**Exercise description:** Write only the number of lines in the entries below that contain the word "MSLFGVSQHRSGNKLVQRERDRIQKDEELKTRAEELESMKALATEVEFQSSSQAGSARDQRSLKRAQEGELRLARAALTMVRRAALQELLEQEHRQYAQELSRLGKAFYLQRR".

**Records provided:**
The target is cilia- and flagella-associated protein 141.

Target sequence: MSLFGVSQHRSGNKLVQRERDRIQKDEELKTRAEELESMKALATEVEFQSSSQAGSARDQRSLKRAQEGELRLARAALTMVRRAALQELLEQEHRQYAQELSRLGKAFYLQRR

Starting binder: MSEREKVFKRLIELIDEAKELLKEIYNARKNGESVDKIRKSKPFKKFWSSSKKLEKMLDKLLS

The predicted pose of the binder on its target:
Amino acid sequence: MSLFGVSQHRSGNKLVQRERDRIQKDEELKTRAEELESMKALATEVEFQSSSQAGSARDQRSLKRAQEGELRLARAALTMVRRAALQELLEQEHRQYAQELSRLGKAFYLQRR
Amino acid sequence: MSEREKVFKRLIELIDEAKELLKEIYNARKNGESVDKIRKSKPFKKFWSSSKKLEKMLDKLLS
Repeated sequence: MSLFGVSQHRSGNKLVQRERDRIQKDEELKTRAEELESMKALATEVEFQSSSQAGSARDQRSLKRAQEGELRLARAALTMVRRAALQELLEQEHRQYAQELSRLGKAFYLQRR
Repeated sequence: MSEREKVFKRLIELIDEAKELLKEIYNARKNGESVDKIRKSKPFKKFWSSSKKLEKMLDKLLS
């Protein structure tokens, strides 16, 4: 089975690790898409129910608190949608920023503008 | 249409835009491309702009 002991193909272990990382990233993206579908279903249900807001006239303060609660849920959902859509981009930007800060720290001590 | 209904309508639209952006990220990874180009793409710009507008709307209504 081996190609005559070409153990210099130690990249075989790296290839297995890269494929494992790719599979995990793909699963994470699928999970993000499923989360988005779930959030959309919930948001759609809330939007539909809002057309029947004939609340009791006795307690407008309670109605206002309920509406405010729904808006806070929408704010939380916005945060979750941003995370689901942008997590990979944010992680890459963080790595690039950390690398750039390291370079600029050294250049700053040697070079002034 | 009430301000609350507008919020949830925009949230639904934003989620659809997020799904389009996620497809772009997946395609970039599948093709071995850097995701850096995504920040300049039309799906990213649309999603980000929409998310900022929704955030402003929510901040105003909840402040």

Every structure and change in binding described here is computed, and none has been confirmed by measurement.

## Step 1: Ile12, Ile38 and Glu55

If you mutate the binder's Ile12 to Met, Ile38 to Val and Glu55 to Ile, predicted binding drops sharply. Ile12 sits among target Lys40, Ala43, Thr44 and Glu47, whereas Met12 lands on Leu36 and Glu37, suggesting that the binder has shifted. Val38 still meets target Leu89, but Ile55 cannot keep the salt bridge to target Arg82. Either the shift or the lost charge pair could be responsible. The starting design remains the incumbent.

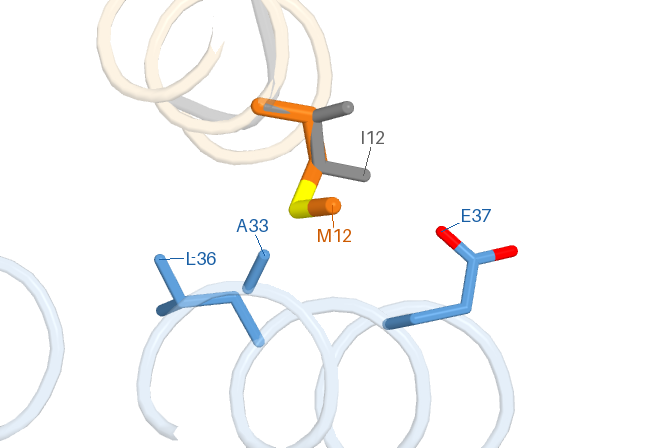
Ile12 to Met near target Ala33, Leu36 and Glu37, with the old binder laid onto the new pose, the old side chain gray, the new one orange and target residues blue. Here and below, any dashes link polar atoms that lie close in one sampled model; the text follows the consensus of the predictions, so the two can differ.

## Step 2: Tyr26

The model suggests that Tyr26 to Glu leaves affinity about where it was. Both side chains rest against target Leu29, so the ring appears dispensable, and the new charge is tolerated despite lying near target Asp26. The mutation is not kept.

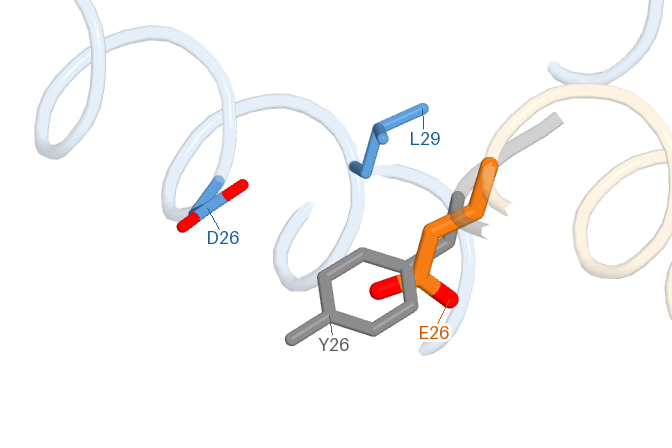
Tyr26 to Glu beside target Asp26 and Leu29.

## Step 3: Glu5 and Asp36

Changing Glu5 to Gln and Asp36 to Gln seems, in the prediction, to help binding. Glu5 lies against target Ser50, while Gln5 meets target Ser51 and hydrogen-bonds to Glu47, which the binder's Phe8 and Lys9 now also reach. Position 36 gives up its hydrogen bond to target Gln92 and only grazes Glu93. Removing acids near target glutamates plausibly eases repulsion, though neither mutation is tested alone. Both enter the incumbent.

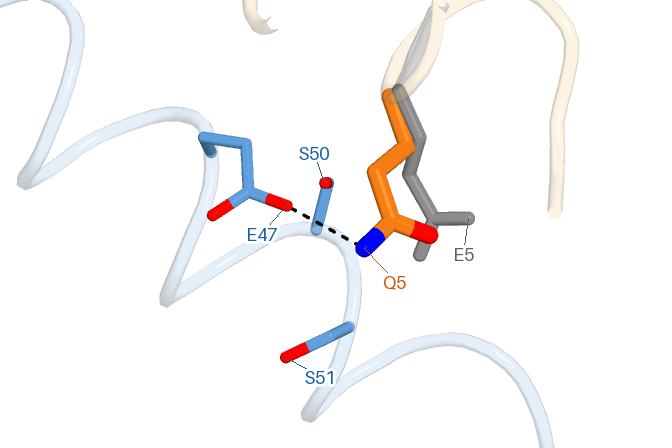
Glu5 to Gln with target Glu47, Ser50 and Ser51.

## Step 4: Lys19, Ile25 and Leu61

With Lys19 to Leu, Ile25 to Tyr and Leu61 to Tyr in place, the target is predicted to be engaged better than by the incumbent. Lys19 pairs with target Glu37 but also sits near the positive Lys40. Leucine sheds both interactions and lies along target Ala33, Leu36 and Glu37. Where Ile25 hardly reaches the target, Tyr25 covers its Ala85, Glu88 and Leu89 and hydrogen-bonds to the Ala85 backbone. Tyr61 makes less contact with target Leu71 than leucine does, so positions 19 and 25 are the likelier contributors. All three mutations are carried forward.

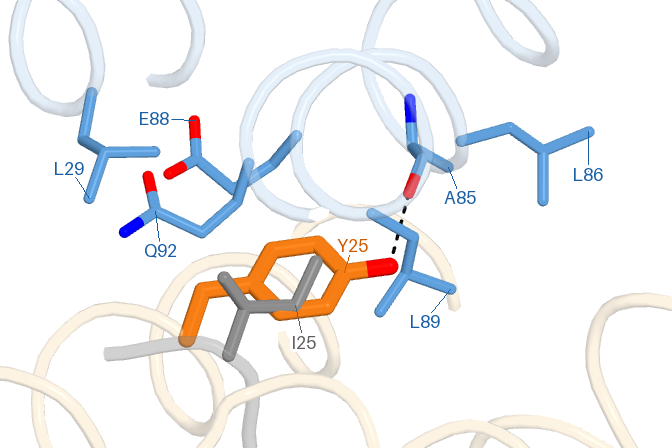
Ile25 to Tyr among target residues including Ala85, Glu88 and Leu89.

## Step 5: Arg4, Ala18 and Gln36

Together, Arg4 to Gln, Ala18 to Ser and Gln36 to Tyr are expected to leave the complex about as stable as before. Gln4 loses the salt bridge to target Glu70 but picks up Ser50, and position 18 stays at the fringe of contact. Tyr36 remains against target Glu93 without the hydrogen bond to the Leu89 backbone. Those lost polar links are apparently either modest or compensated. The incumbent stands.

**Solution for this exercise:** 3